Problem requirements:
Determine how many lines of the data include the word "containing", and write only that number.

Records from a dataset
* * *

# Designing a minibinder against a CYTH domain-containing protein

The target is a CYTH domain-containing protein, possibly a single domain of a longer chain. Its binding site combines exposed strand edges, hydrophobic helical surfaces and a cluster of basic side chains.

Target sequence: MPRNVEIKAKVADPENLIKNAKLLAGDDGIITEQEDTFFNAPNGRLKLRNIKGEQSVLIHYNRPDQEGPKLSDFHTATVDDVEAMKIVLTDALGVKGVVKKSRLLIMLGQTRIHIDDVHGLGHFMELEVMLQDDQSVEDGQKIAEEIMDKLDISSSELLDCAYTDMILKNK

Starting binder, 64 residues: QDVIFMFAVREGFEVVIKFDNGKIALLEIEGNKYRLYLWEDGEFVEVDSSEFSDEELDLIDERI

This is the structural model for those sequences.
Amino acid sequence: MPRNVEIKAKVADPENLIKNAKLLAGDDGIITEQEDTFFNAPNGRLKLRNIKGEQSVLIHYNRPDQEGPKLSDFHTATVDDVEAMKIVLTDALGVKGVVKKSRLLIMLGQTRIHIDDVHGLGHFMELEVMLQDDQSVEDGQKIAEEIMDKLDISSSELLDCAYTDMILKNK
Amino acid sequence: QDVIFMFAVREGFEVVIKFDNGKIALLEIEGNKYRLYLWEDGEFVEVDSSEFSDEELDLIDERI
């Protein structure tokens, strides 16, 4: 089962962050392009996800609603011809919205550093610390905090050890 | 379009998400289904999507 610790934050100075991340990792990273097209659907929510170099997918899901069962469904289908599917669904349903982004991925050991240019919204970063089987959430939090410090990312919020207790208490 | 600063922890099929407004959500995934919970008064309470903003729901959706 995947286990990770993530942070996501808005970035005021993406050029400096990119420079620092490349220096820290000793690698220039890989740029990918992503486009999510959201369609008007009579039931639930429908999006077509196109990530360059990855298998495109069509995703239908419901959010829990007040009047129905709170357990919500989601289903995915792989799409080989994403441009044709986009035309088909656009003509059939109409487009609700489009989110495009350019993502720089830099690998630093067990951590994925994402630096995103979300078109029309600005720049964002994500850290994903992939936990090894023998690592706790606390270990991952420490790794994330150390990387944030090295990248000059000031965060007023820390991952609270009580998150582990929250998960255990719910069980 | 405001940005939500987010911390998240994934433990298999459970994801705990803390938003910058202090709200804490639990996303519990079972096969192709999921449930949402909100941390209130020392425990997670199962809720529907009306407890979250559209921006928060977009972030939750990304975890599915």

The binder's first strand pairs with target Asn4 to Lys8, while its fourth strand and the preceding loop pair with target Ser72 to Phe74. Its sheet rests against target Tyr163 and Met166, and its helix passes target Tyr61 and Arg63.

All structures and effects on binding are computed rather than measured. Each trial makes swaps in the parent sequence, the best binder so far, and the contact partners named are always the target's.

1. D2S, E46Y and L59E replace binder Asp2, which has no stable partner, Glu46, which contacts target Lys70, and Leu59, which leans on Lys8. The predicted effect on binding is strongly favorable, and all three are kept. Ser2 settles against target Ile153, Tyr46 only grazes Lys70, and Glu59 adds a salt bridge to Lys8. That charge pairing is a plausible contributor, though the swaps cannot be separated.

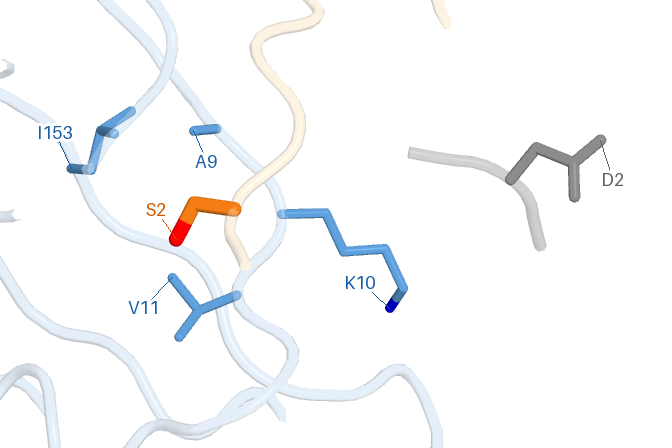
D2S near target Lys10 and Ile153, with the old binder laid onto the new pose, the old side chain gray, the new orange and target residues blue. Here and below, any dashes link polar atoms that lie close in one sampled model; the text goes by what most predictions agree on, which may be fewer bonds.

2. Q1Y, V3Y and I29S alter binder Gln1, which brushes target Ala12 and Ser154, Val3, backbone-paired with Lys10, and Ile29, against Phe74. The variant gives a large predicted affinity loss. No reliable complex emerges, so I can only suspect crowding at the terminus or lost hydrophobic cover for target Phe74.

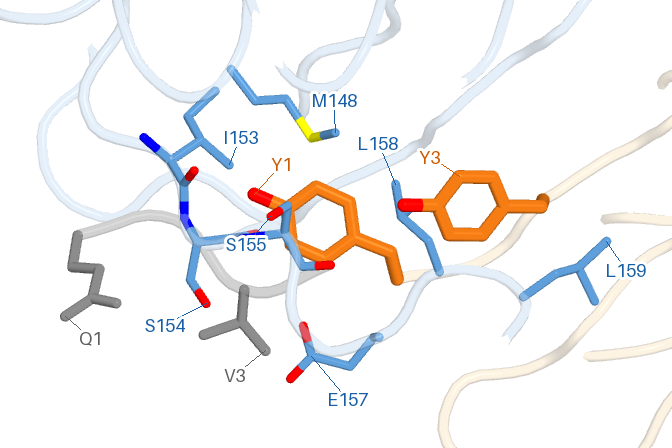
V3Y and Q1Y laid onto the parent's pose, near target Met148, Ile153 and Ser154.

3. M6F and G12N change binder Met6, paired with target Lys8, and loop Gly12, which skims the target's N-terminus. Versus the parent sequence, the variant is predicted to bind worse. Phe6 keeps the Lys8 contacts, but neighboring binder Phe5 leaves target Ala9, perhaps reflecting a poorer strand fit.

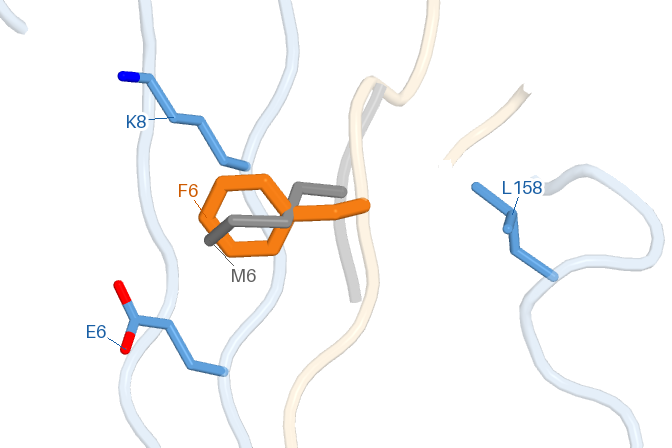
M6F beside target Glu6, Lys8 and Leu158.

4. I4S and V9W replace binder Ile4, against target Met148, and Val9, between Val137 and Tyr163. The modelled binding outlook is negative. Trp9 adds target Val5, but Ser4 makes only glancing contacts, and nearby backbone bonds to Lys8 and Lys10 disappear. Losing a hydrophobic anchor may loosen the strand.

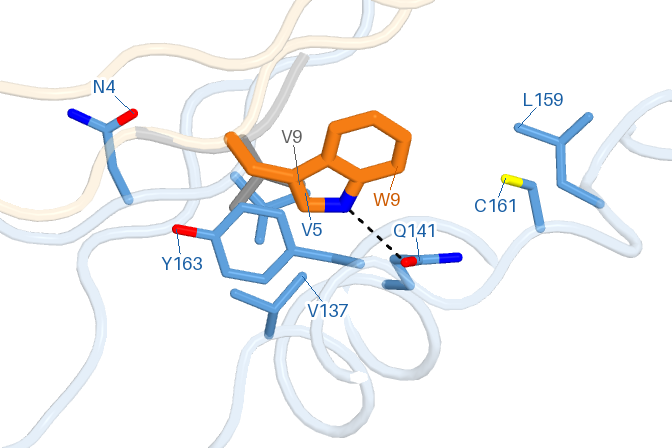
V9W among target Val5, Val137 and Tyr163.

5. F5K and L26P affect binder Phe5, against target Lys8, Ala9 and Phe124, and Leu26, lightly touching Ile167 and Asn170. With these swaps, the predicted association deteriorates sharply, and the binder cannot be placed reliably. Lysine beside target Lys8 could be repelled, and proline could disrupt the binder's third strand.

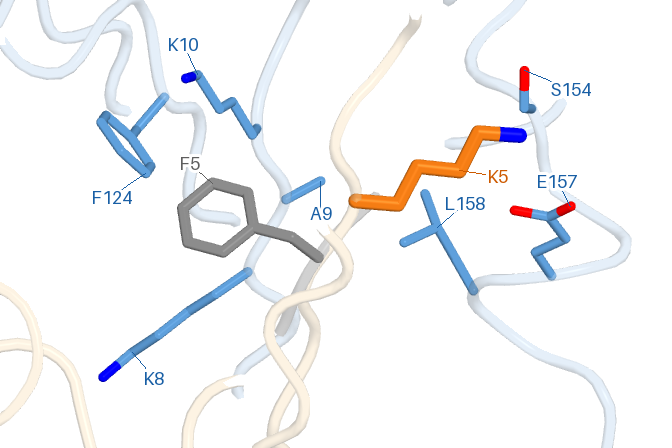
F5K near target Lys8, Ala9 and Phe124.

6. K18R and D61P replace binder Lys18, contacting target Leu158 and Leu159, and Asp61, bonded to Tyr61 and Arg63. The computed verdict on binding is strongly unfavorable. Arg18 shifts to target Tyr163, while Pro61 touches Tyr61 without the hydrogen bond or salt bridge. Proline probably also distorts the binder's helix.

* * *

Your response:
2